Contributing writer Cheryl Dahle, who honchoed the package, wondered the same thing. It was her idea to create a way for Fast Company readers to back the efforts of the groups in our feature. Hence, the Fast Company Social Capitalist Fund. Go to www.fastcompany.com/keyword/social78, and donate directly to any of the top 20 organizations. Or give to a central fund that will provide these groups scholarships toward management education. When you make a donation, indicate which group you think is deserving; the fund will award scholarships to organizations that get the most reader support. -Keith H. Hammonds
Spinning a Yarn
Think you know what "thread count"means? So did I, until I looked a little closer. As a fact checker, I'm responsible for verifying every last name, number, and nuance of every article I see. So when Keith H. Hammonds passed me his piece on ultrafine shirts (see "Thread-Count Wars," page 31), I began to unravel an industrywide mystery.
I called retailers in their shops, then their managers in their offices. I called buyers, manufacturers, and executives. I called the editor-in-chief of Fabric Trends magazine and the director of the American Association of Textile Chemists and Colorists. No one had a straight answer. Not satisfied, I got out the magnifying glass.
Finally, in confidential whispers with a clothing manufacturer over a transcontinental phone line, I got the truth: "[Thread count] is a commercial explanation which is factually incorrect." Yarn count is the thickness of the thread; thread count, the number of threads in a square inch of fabric. Many retailers mix up the terms themselves (or bend the rules). Charles Tyrwhitt Shirts' 180 is the yarn count; the thread count is actually 314. Those pricey 800-count sheets? Might want to bust out the magnifying glass. -Lucas Conley
The Next Capitalism
I am the first person in my family to have a university education, so I eagerly called my father when I was awarded tenure and an endowed chair at the Harvard Business School. "That's wonderful, sweetheart," he said. "Is the chair comfortable?"
In some ways, it isn't. In 1979, I began an extensive research project aimed at understanding the implications of information technology for the nature of work, organization, and management. I published In the Age of the Smart Machine, and much else, on the subject. But by 1994, I no longer believed in the progressive vision of the corporation espoused in my work. Thus began a decade-long intellectual journey from which I concluded that today's managerial capitalism has reached the limits of its adaptive range. It has become the obstacle to wealth creation. The 21st century requires a new approach to business that I call "distributed capitalism."
These ideas inform my new book, The Support Economy: Why Corporations Are Failing Individuals and the Next Episode of Capitalism. I am thrilled to bring this discussion to a wider public with "Evolving"—a new column in Fast Company on the future of business and society.

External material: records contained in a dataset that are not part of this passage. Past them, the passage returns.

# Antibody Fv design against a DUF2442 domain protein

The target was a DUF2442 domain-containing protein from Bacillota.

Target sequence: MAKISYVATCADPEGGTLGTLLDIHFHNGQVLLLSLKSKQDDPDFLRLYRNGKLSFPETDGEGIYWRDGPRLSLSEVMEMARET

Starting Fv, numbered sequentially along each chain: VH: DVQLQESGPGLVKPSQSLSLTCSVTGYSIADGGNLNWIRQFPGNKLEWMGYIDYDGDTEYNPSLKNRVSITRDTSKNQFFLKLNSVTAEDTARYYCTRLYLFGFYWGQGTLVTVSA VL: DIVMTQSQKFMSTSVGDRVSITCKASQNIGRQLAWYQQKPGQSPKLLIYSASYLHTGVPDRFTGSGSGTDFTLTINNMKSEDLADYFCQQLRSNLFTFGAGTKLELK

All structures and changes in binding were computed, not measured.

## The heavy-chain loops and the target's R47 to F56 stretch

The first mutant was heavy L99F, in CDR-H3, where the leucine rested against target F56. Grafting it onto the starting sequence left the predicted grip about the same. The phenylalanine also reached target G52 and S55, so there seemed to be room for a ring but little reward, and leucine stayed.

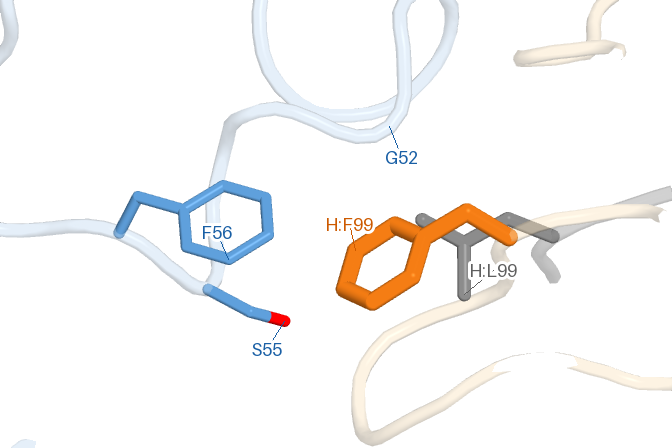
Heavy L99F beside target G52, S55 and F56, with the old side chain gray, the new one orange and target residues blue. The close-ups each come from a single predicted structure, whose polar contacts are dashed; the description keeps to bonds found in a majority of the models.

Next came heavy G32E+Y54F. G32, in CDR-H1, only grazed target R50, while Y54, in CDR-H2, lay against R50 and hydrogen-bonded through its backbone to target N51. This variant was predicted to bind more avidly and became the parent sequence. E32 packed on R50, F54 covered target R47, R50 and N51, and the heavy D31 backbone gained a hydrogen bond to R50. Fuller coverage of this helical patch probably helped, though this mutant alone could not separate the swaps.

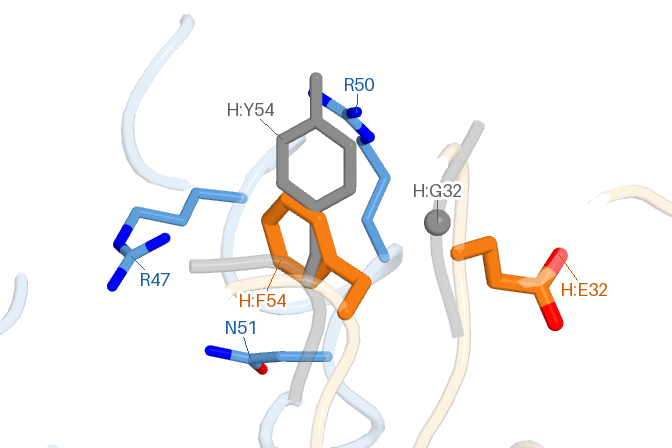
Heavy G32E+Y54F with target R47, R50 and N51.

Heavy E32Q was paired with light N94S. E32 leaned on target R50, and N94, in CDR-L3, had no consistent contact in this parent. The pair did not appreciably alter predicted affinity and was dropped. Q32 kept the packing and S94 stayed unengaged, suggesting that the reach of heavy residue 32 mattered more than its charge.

When I'm not speaking, teaching, or traveling, I live on a lakeside farm in Maine with my husband and our two children. It's a laid-back, PowerPoint-free zone where we frequently host CEOs and entrepreneurs who are eager to discuss the emerging support economy. It's also a working venison farm where our kids help to tend a beautiful herd of naturally raised fallow deer, and we have a lot of fun. -Shoshana Zuboff
A version of this article appeared in the January 2004 issue of Fast Company magazine.